> [ABOUT THIS EXERCISE]
Begin your copy at the line with "## Trial 2: F31K" in the records below and end it at the line with "## Trial 4: T50K", restating each line word for word; omit the pictures.

> [DATASET CONTENT]
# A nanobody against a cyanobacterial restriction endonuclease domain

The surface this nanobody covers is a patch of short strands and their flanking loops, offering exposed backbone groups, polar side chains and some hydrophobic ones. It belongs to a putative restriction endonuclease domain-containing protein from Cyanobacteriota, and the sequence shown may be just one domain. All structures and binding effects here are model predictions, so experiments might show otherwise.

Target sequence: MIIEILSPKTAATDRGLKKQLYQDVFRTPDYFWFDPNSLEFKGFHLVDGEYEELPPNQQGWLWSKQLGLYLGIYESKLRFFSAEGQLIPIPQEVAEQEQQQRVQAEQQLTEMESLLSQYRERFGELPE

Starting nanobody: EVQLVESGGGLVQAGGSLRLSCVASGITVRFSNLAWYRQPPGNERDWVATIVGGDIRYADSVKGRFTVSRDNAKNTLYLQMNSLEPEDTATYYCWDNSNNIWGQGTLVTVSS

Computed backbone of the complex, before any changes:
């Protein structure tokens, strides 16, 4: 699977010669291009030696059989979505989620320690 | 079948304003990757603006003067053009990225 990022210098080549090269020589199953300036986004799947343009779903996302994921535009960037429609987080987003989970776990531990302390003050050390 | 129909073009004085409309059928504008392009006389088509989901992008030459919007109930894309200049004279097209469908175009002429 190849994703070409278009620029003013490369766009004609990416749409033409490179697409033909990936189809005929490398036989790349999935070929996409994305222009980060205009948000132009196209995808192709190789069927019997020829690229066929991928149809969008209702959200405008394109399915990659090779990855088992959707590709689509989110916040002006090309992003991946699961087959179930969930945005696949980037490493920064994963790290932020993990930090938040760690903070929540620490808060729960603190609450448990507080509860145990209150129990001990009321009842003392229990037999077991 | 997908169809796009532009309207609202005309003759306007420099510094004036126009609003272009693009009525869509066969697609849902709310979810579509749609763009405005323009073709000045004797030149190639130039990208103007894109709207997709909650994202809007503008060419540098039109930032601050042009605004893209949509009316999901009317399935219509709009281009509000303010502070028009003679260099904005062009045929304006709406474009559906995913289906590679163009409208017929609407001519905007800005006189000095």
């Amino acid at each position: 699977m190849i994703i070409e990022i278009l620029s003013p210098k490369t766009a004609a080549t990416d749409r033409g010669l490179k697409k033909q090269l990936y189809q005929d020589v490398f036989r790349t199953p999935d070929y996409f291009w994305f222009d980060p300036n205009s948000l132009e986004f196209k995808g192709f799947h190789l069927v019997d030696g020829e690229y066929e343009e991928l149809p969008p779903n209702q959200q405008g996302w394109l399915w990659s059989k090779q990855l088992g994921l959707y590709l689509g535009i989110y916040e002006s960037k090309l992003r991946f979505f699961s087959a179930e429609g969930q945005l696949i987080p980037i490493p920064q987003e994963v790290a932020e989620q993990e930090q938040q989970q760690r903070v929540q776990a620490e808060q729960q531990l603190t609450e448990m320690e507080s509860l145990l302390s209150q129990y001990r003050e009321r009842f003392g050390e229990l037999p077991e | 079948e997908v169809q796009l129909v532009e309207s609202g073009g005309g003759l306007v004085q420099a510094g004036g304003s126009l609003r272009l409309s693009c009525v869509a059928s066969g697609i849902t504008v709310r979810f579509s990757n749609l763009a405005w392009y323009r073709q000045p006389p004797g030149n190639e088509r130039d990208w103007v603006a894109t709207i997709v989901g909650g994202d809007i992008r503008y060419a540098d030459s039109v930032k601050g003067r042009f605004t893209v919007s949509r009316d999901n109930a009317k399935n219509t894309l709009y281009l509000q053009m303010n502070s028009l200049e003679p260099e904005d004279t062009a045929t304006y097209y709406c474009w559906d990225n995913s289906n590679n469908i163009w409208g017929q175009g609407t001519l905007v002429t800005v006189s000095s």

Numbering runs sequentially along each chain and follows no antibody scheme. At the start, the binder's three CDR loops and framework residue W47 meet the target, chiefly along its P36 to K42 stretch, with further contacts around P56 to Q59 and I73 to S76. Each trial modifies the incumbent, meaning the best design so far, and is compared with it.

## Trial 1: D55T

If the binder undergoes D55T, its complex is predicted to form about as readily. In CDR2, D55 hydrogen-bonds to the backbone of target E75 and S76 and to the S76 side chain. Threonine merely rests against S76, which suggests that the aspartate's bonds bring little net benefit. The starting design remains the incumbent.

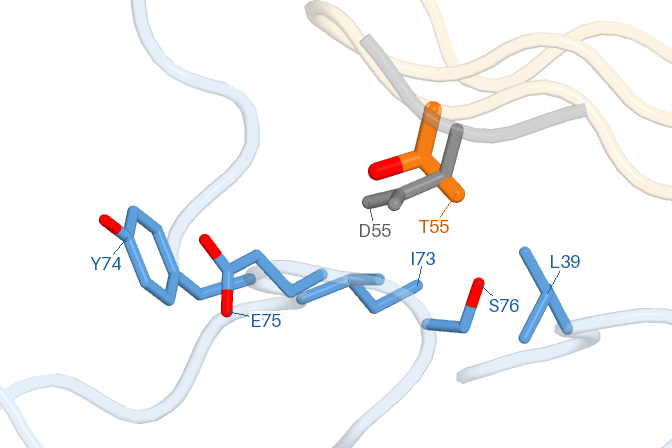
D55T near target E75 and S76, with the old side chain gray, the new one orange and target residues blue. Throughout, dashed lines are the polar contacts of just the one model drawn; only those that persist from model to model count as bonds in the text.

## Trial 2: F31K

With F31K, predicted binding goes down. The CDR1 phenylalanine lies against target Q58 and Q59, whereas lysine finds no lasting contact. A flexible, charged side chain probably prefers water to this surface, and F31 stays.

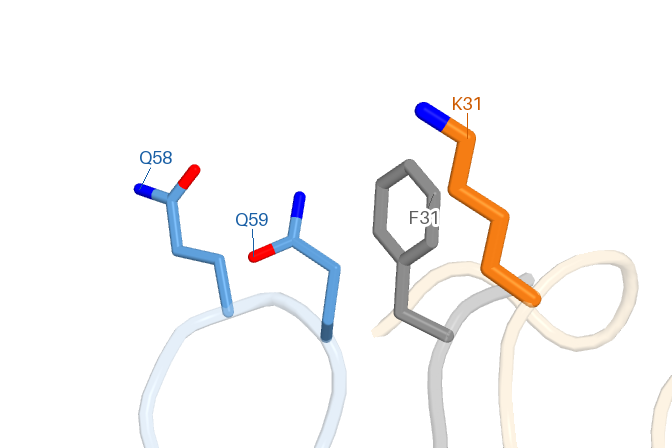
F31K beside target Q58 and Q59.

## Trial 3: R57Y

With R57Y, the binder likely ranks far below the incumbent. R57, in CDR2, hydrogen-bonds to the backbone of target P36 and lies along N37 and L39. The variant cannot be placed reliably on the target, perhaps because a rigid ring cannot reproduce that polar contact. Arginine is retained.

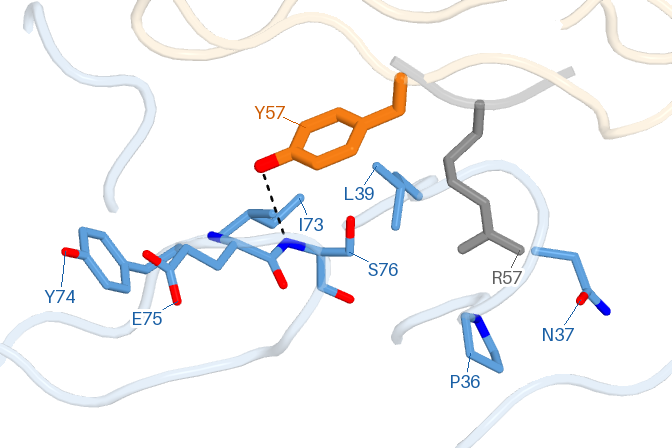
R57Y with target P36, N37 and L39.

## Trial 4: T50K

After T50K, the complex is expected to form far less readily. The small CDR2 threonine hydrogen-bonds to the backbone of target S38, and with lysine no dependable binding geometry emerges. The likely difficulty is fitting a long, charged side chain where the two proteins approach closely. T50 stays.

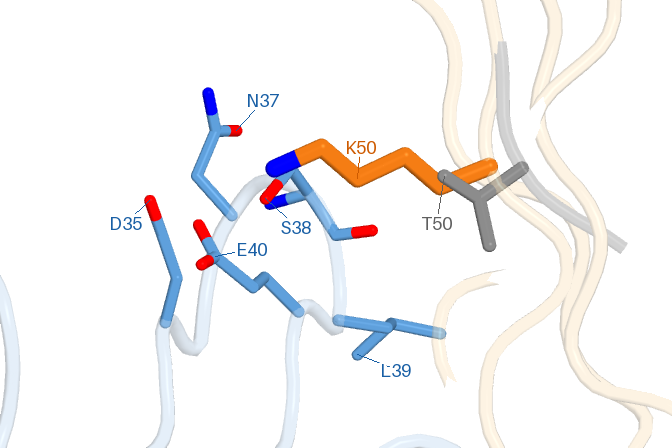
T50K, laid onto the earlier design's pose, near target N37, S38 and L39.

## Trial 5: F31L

> [OUTPUT FOR THIS EXERCISE]
## Trial 2: F31K

With F31K, predicted binding goes down. The CDR1 phenylalanine lies against target Q58 and Q59, whereas lysine finds no lasting contact. A flexible, charged side chain probably prefers water to this surface, and F31 stays.

F31K beside target Q58 and Q59.

## Trial 3: R57Y

With R57Y, the binder likely ranks far below the incumbent. R57, in CDR2, hydrogen-bonds to the backbone of target P36 and lies along N37 and L39. The variant cannot be placed reliably on the target, perhaps because a rigid ring cannot reproduce that polar contact. Arginine is retained.

R57Y with target P36, N37 and L39.

## Trial 4: T50K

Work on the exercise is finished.